** Exercise input follows **

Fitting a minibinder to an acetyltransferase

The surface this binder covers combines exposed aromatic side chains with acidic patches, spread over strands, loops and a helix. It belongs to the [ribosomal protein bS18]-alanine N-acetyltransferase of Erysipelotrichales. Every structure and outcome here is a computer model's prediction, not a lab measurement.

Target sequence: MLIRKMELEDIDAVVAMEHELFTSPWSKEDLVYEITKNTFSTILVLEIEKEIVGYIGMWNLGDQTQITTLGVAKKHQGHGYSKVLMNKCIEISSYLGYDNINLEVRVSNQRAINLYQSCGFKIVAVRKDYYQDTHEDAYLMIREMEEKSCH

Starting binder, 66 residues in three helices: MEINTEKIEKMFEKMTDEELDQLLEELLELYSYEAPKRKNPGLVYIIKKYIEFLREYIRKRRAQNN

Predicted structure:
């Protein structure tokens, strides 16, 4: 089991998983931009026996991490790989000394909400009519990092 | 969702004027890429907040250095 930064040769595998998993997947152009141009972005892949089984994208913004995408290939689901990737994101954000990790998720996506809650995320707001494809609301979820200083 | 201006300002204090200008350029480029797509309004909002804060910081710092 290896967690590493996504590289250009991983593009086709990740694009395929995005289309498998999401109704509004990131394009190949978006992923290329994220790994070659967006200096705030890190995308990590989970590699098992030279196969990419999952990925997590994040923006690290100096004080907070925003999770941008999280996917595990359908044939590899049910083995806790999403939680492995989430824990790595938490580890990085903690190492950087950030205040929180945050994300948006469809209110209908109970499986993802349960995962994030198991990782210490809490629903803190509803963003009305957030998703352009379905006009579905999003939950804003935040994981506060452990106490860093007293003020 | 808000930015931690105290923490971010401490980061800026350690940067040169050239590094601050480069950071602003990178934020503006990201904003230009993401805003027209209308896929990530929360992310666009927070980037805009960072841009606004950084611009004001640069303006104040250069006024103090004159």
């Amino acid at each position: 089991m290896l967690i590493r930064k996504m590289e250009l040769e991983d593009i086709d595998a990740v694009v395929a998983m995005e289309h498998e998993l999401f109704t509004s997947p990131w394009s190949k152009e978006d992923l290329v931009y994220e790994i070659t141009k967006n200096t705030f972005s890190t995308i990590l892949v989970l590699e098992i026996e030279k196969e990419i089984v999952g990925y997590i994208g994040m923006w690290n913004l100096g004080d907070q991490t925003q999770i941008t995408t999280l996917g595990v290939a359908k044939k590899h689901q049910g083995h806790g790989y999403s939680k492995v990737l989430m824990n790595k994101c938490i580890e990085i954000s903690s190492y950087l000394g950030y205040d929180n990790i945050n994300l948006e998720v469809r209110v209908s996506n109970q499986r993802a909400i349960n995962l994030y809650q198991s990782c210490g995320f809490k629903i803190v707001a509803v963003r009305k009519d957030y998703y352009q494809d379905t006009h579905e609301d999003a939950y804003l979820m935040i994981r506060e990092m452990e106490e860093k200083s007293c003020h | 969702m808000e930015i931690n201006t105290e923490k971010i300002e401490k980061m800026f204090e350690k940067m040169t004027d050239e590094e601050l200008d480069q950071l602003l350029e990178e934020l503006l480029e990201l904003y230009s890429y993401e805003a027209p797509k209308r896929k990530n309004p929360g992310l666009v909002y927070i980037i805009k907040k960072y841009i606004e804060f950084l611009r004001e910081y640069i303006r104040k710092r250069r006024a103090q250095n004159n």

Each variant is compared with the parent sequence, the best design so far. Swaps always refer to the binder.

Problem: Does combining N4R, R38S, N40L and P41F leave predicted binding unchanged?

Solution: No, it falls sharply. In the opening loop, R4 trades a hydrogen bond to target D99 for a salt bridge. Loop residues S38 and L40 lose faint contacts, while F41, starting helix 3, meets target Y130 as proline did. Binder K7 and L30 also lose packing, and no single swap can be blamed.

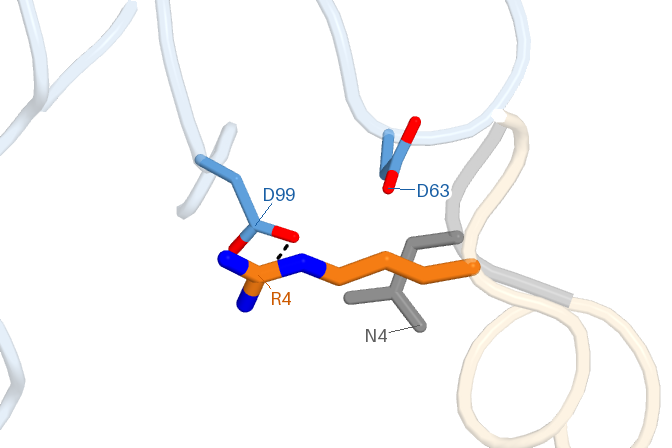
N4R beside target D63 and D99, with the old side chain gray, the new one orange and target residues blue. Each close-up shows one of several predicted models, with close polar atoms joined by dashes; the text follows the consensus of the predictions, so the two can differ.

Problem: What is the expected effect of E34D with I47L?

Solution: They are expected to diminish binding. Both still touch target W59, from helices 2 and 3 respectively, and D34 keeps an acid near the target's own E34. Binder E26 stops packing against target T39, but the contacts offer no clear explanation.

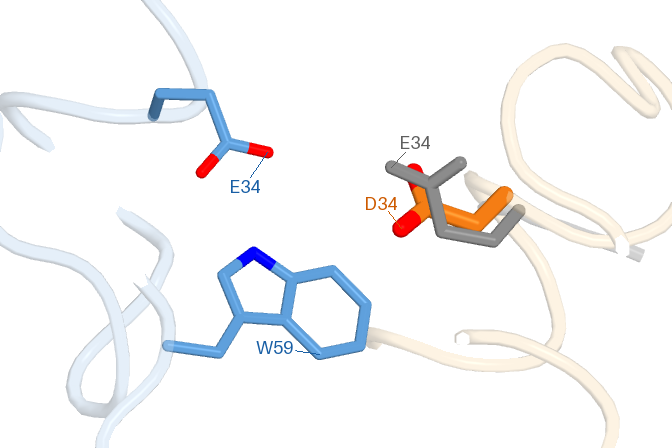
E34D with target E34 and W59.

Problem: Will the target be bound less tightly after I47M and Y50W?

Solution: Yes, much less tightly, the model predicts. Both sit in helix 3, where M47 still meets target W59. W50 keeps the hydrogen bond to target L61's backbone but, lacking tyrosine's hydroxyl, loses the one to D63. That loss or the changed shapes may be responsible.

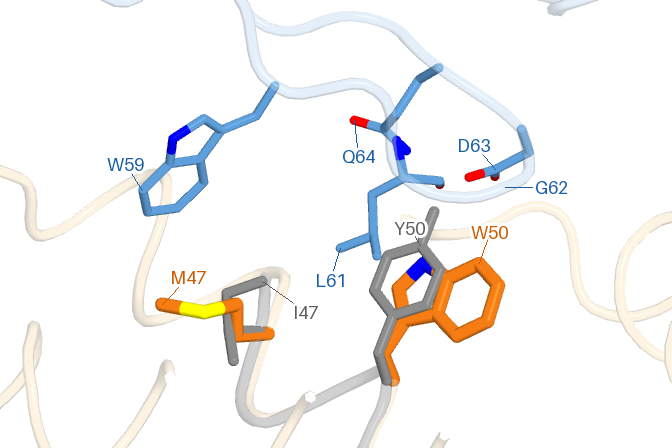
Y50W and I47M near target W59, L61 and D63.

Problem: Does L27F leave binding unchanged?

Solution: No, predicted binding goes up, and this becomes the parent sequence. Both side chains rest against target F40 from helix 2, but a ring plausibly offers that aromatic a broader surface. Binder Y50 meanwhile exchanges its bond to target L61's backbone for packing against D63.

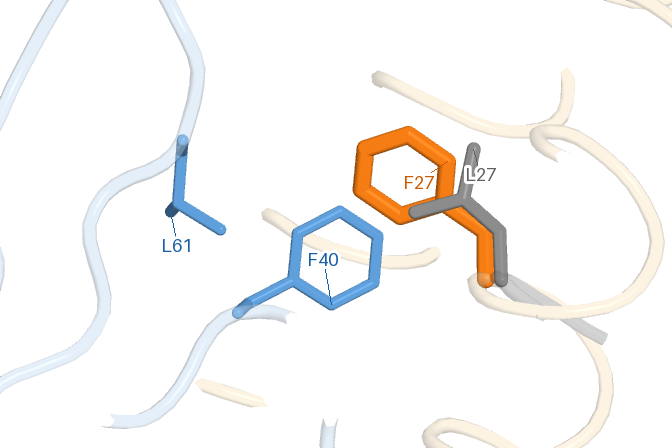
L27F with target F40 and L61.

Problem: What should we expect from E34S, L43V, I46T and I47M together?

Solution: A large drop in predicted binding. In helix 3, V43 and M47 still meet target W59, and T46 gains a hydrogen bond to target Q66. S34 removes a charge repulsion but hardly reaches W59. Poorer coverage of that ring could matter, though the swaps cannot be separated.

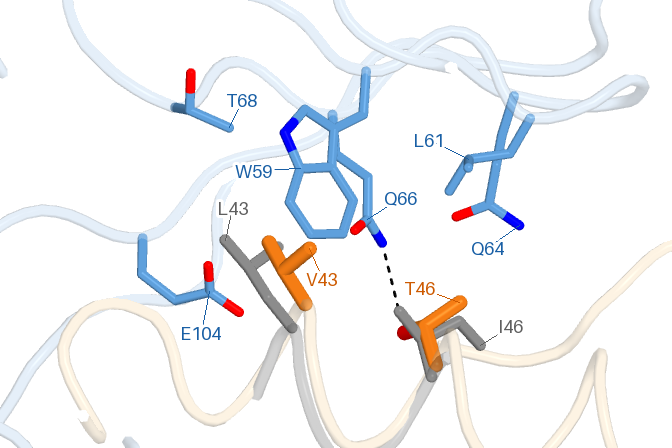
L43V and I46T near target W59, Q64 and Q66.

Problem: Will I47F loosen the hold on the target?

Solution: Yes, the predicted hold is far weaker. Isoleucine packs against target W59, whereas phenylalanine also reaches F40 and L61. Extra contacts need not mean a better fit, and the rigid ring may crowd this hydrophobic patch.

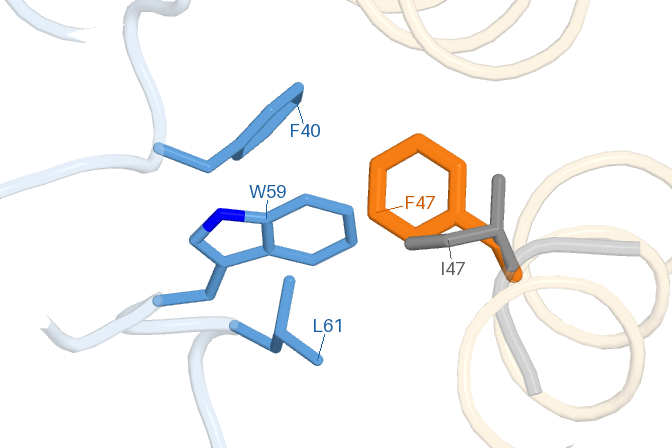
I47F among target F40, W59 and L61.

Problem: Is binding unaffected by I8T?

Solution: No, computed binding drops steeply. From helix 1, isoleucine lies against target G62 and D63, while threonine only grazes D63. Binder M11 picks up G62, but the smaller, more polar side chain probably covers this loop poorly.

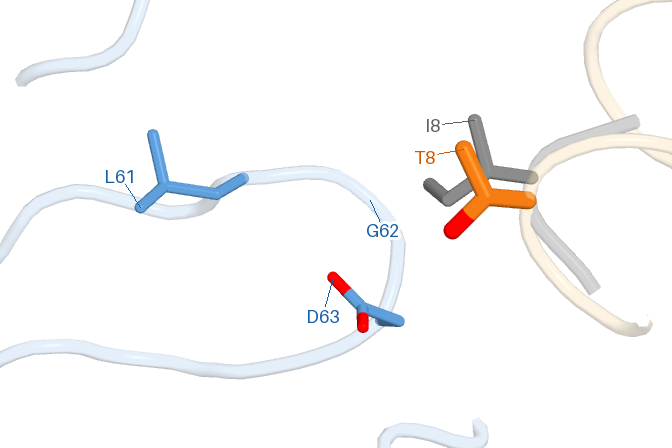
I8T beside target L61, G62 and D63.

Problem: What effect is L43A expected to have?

** End of Exercise input **

Exercise directions:
Take every line above carrying "near" and return it.

Answer for this exercise:
Solution: They are expected to diminish binding. Both still touch target W59, from helices 2 and 3 respectively, and D34 keeps an acid near the target's own E34. Binder E26 stops packing against target T39, but the contacts offer no clear explanation.
Y50W and I47M near target W59, L61 and D63.
L43V and I46T near target W59, Q64 and Q66.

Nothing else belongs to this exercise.